In the coming weeks and months Congress will be dealing with the need to raise the debt ceiling. Like some Congresses before them, the new Republican Congress is holding the government hostage unless the President agrees to steep cuts in federal spending. But there are no easy answers to cutting the federal debt and some of the more popular ones don’t actually work. Here are three of the most popular:
Can’t we just solve the problem by cutting fraud, waste, and abuse in government programs?
Why not slash the number of federal employees?
Or, maybe, dig around in the special tax breaks that Congress has created over the years?
These are certainly all tempting targets. But, alas, they either wouldn’t produce much money — or they would be impossible to accomplish.
Take the first idea. How about going after waste, fraud, and abuse, the unholy trinity of government administration? The consulting firm McKinsey, for example, estimates that more than $140 billion a year in federal spending goes to improper payments — and that the government detects less than half of the amount. Better analytics, McKinsey says, could recapture a lot of this money.
But that means two things. One is better information technology, and the government already struggles with that. The IRS, for example, has already spent hundreds of millions of dollars to replace its outdated systems. But the government’s analyst-in-chief, the Government Accountability Office, found that the system wouldn’t be completely replaced until 2030 — at the earliest. By then, the system would be 60 years old.
GAO, in fact, has identified 38 more areas especially prone to fraud, waste, abuse, and mismanagement. All are fixable. But digging out the money at risk would require, in the short term, more money and more smart federal managers that debt-cutters seem in no mood to fund. So, there’s no free debt-cutting cash here.
The second popular idea stems from the argument that the federal government has too many employees, and that taxpayers would benefit by cutting back. For example, Sen. Rick Scott (R-Fla.) has a “Rescue America” plan to reduce the number of federal employees by 25% and to impose a 12-year term limit on all federal employees. He said, “The permanent ruling class in Washington is bankrupting us with inflation and debt, so they must be removed.”
But the math on this plan is instructive. The federal government’s payroll is about $752 billion, a princely sum for sure. However, it is only 12% of the government’s total spending in 2023 — since most government spending is on the entitlement programs such as Social Security and Medicare. And it takes federal employees to keep those programs running.
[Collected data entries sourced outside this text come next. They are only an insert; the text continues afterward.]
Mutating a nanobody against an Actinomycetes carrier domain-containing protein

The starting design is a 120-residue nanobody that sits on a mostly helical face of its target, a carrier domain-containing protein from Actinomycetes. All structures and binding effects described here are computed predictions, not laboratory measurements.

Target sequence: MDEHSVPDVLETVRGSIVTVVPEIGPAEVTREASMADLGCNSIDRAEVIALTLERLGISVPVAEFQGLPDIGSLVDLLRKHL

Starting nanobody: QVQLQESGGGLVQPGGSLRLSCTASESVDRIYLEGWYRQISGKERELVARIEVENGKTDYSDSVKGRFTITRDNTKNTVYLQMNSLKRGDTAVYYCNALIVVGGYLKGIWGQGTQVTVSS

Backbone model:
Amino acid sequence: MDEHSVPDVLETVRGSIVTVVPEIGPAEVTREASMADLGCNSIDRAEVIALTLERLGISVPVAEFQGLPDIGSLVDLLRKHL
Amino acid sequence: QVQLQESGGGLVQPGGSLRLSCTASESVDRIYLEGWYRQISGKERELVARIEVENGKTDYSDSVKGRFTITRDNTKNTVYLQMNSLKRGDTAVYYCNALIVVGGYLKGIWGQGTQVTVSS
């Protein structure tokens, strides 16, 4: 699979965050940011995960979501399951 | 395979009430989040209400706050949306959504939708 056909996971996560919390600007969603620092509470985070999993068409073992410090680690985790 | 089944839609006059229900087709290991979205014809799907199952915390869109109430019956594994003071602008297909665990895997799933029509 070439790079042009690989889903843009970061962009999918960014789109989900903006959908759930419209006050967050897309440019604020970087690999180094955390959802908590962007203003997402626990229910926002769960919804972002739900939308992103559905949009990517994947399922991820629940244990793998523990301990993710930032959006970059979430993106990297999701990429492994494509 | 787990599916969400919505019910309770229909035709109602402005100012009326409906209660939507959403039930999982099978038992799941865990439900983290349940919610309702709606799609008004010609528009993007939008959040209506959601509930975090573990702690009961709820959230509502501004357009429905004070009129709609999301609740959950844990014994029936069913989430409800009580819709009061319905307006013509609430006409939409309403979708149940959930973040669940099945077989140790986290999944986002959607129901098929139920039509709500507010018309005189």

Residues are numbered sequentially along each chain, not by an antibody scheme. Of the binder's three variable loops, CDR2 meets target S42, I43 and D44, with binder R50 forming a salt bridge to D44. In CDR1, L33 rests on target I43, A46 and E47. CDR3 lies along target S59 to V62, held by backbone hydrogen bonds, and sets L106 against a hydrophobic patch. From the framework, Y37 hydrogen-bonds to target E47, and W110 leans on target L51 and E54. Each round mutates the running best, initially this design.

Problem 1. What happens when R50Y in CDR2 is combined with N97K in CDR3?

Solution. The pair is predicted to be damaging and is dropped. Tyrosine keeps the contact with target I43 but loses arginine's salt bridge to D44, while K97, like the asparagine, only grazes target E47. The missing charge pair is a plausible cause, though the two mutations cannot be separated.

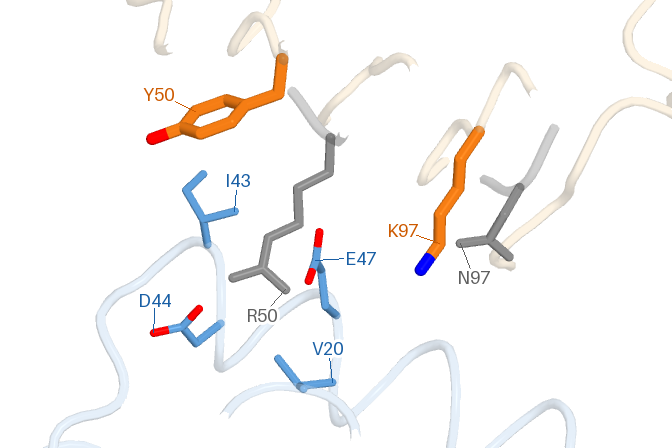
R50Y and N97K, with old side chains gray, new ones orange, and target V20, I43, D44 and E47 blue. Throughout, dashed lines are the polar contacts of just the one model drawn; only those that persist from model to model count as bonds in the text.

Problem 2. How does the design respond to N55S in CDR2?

Now consider a collection of programs that people like — or can’t do without: Transportation Security Administration’s airport screening, the Federal Aviation Administration’s air traffic control system, Customs and Border Protection, Immigration and Customs, and the Coast Guard. Add the civilian workers at the Department of Defense who keep the nation’s armed forces in the field.
Then there’s one more function — the IRS, an agency that people love to hate but which they can’t do without. Not only does it collect the money to keep everything else running. The federal government is leaving $1 trillion on the table every year because it doesn’t have enough employees to collect the taxes due. The Democrats passed an $80 billion plan to beef up the IRS, but one of the first things that the Republicans said they wanted to cut was the additional IRS funding. That’s a torpedo in the easiest way to cut the deficit — and the debt.
If we add up the payroll for programs that people like and can’t do without, and then add the IRS payroll, that’s 70% of all federal employees. So, to meet Sen. Scott’s target, policymakers would have to cut almost everyone else keeping the lights on, from the Forest Service and its firefighters to the Department of Agriculture and its work to provide subsidies to farmers — along with the federal employees from the EPA who rushed to East Palestine, Ohio, to help with the cleanup of the Norfolk Southern freight train.
Even if policymakers make the cuts, they wouldn’t pick up that much cash — and they’d cripple programs on which the public depends, whether they live in blue states or red, like East Palestine, where Donald Trump beat Joe Biden by 45% in 2020.
Let’s dig into one more area: the vast number of special provisions hidden in the tax code. There’s a serious pile of cash here — more than $1.3 trillion in revenue lost every year, the Center for Budget and Policy Priorities estimates. If policymakers wiped these special provisions out — all of them — they’d make a real dent in the debt.
But these are tax breaks that policymakers aren’t about to slash. The biggest ones are: the exclusion from profits of employer contributions for medical insurance premiums; a special deal for rental income; tax breaks for employer defined contribution pension plans; and special deals for capital gains. The home mortgage deduction alone is a $150 billion annual program, and the deduction of home property taxes costs another $80 billion. Neither of these items appears in the budget buried deep in the fine print. But as economists have long recognized, they could make a big dent in the debt.
Most of these tax preferences are the closest thing to eternal life in Washington: Congress passes them, and it very rarely revisits them (although it did give the deductibility of property taxes a haircut during the Trump administration). These programs don’t directly increase the debt because they don’t appear in the budget. But by giving tax dollars away through deductions and credits, it indirectly increases the debt just as if it did.
It’s mighty tempting to stake out flashy ideas to slash the debt. But they don’t tend to work — and they distract attention from the big decisions that would actually make a difference.